### EXERCISE PROMPT
Copy each line below that has "ring".

### INFORMATION
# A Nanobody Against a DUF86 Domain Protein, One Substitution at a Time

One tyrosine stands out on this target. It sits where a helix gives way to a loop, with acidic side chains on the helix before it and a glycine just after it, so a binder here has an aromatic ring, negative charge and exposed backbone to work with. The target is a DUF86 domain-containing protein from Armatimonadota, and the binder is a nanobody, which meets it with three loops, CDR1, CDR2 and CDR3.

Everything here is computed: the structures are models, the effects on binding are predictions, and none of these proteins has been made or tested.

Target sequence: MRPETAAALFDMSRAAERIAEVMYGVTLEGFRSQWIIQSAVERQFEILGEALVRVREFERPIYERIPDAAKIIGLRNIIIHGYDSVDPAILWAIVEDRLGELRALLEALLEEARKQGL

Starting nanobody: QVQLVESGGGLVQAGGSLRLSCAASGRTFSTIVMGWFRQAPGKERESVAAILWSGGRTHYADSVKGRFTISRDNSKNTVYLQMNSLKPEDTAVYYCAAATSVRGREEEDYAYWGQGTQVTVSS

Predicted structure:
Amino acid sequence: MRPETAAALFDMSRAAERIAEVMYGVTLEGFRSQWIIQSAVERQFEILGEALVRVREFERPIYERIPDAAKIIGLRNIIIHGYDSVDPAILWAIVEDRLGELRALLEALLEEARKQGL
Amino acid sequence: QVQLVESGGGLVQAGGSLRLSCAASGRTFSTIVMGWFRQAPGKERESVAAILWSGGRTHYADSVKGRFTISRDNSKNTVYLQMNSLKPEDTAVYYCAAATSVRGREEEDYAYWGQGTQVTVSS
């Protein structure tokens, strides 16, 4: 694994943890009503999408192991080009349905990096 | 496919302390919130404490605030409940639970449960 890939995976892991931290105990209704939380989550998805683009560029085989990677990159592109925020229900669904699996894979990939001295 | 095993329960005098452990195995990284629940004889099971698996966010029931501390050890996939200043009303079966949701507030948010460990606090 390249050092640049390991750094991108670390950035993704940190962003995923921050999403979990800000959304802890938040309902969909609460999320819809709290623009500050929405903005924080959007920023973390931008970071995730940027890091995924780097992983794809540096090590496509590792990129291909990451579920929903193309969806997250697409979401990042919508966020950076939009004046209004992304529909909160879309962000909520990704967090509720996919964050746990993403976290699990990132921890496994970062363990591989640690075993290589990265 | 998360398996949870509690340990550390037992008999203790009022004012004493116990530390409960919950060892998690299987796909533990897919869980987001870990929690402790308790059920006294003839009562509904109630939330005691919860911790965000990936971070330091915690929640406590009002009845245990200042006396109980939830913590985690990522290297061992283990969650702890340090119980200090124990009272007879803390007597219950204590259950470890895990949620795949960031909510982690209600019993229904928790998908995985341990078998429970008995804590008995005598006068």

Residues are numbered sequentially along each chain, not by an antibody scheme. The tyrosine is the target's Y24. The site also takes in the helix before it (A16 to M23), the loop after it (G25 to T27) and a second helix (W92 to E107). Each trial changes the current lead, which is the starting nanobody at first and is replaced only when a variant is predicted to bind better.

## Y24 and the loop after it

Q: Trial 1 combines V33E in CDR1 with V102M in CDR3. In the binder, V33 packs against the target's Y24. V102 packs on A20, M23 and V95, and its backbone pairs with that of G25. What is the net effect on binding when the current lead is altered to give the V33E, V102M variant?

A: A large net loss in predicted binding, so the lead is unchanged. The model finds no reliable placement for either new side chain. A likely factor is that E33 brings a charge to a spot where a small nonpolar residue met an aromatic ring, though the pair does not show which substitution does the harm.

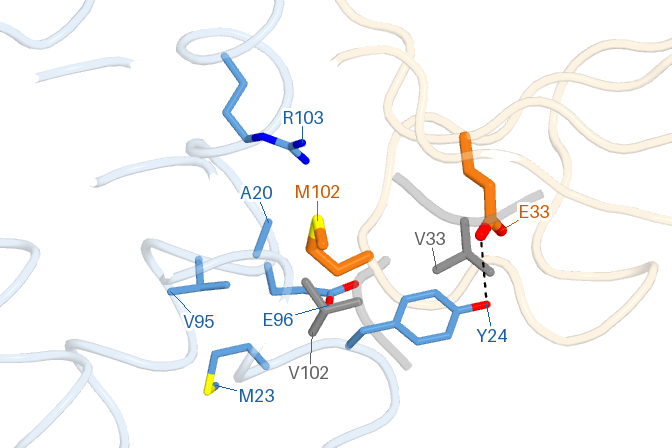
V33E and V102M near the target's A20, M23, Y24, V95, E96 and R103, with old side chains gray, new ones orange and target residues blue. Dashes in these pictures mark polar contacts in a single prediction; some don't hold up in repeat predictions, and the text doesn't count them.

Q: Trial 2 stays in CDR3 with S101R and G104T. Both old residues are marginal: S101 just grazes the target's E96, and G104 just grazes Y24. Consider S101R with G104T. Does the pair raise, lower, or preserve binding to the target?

### OUTPUT OF THE TASK
One tyrosine stands out on this target. It sits where a helix gives way to a loop, with acidic side chains on the helix before it and a glycine just after it, so a binder here has an aromatic ring, negative charge and exposed backbone to work with. The target is a DUF86 domain-containing protein from Armatimonadota, and the binder is a nanobody, which meets it with three loops, CDR1, CDR2 and CDR3.
A: A large net loss in predicted binding, so the lead is unchanged. The model finds no reliable placement for either new side chain. A likely factor is that E33 brings a charge to a spot where a small nonpolar residue met an aromatic ring, though the pair does not show which substitution does the harm.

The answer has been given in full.